In the villages in Panchayat Samiti Hurda, the auditors were stonewalled by a vexing collusion between the panchayat staff and a powerful section of villagers for the use of JCB earthmovers for digging trenches. NREGA’s cost components are just two, labour and material, with asset creation being the end product. Yet because the programme’s primary objective is labour employment, machines, which would speed up asset creation, are excluded from it unless justified by impossibly difficult terrain. Even in such a situation, machines must be separately accounted for and not adjusted against material costs.

The sarpanch-villager collusion worked like this: The sarpanch and his acolytes would hire the JCB machine to cut down time and labour, yet fudge the record books to show full employment and extended periods of work, thus earning huge sums of money for no labour at all. Obviously, the conspiracy excluded the bulk of the workers in whose names the wages were drawn. When social auditors brought up this point at the Taswaria public hearing, they were shouted down by the sarpanchs and their supporters, all insisting that they were not up to doing tough NREGA labour. One villager challenged MKSS functionary Shanker Singh to do the labour himself.

Mr. Singh tried reasoning with the angry gathering. Using limericks and humour, he argued that the JCB was not an innocent machine but a precursor to big corporate giants eyeing the NREGA’s vast funds. “Mind you, the minute corporates come in, NREGA goes out,” Mr. Singh said, comparing the situation to the story of the mouse and the fat man. The man was unperturbed when the rat ran over his belly but in reality the rodent had shown the way to snakes and scorpions that would surely follow.
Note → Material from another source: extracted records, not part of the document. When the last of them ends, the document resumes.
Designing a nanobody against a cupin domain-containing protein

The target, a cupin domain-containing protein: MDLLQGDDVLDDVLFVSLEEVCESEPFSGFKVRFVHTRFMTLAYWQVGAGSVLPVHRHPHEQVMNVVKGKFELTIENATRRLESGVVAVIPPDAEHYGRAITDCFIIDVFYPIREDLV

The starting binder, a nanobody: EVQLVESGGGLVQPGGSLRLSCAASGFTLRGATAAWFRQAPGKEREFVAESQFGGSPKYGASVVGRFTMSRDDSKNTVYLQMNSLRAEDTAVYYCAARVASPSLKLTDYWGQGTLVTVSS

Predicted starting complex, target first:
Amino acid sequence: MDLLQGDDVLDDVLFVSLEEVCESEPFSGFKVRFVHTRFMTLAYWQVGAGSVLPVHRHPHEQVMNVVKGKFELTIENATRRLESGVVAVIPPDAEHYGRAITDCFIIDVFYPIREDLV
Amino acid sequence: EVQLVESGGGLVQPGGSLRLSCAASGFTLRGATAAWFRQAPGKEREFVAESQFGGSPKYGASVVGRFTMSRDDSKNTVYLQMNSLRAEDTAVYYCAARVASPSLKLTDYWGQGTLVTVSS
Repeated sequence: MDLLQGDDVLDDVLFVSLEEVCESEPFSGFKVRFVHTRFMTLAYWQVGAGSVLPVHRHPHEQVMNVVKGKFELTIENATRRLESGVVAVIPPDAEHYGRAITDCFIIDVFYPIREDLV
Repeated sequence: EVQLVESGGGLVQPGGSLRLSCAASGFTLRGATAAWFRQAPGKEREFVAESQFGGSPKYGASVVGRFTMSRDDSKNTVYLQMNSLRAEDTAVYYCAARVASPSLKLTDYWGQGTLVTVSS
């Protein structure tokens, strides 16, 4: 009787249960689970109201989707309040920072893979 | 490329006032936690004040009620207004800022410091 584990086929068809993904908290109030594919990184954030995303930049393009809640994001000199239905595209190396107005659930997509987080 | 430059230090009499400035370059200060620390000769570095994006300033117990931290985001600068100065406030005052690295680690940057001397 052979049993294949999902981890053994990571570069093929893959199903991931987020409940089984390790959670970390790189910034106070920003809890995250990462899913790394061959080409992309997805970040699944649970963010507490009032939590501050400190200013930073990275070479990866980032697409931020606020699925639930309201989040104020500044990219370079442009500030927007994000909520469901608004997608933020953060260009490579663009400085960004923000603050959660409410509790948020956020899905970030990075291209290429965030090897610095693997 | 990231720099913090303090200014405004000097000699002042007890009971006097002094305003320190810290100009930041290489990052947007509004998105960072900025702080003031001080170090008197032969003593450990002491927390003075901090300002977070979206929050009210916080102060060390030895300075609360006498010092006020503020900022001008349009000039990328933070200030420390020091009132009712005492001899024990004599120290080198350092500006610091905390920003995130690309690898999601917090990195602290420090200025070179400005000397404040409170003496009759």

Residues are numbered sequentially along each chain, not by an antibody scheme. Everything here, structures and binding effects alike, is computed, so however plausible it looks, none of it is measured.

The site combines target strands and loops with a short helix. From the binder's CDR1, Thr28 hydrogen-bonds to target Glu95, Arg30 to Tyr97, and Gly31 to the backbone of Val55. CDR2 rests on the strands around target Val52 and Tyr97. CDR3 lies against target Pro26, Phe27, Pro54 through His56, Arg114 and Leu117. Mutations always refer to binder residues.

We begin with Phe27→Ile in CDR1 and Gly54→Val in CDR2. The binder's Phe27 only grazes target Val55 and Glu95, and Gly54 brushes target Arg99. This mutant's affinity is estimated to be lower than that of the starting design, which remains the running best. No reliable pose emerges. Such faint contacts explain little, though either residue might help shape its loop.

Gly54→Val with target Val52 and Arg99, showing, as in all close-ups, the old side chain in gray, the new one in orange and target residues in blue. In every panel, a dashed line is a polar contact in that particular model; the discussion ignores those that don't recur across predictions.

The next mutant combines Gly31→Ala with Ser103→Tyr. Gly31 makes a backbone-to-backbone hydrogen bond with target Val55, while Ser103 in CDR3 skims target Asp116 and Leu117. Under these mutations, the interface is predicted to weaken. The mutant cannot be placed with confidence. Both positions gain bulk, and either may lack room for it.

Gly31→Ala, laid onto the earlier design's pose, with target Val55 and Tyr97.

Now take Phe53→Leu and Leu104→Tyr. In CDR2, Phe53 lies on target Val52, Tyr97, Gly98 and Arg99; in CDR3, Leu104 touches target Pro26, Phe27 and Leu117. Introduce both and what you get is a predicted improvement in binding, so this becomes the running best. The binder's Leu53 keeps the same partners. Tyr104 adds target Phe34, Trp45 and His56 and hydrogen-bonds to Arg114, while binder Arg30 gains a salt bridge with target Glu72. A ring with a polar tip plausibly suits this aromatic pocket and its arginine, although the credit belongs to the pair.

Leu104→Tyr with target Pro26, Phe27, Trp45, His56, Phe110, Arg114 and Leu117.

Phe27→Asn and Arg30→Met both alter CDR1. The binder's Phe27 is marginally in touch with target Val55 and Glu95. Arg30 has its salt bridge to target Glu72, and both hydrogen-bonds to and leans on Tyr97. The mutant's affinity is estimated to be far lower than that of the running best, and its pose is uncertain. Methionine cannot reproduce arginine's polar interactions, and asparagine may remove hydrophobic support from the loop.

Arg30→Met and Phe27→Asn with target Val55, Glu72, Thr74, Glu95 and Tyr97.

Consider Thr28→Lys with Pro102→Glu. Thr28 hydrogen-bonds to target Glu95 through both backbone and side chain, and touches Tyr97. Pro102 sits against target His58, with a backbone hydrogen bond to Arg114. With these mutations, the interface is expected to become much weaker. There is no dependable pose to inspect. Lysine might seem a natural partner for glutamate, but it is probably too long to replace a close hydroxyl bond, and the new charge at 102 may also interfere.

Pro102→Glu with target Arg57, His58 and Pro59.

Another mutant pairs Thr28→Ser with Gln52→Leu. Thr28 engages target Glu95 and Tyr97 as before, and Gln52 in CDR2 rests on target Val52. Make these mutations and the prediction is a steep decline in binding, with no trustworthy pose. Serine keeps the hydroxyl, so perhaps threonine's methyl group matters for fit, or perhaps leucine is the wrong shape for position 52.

As Mr. Singh explained to The Hindu, in Rajasthan alone, an estimated Rs. 9,500 crore will be spent on NREGA in 2009, making the programme lucrative for big corporates. If they came in, the NREGA would cease to be a wage employment programme.

The roadblocks that the Bhilwara social audit teams faced cannot however detract from the achievements of the exercise, which for the first time ever united two sections conventionally at loggerheads: civil society and government. And obviously the irregularities we witnessed in Bhilwara were nothing compared to the situation in other States where NREGA was struggling to get off the ground.

Reluctant as the Bhilwara sarpanchs were, they produced the account books in the end, enabling the audit teams to understand how the system worked and plan for future improvements.

As Ms Roy explained, “Yes, there are irregularities but I would think these form a small proportion of NREGA work. More to the point, through years of struggle we have institutionalised a system of transparency in Rajasthan which ensures against big scams.” Mr. Dey saw the audit as a prototype for NREGA assessment elsewhere in the country. “We have shown that given political will, resistance can be beaten down.”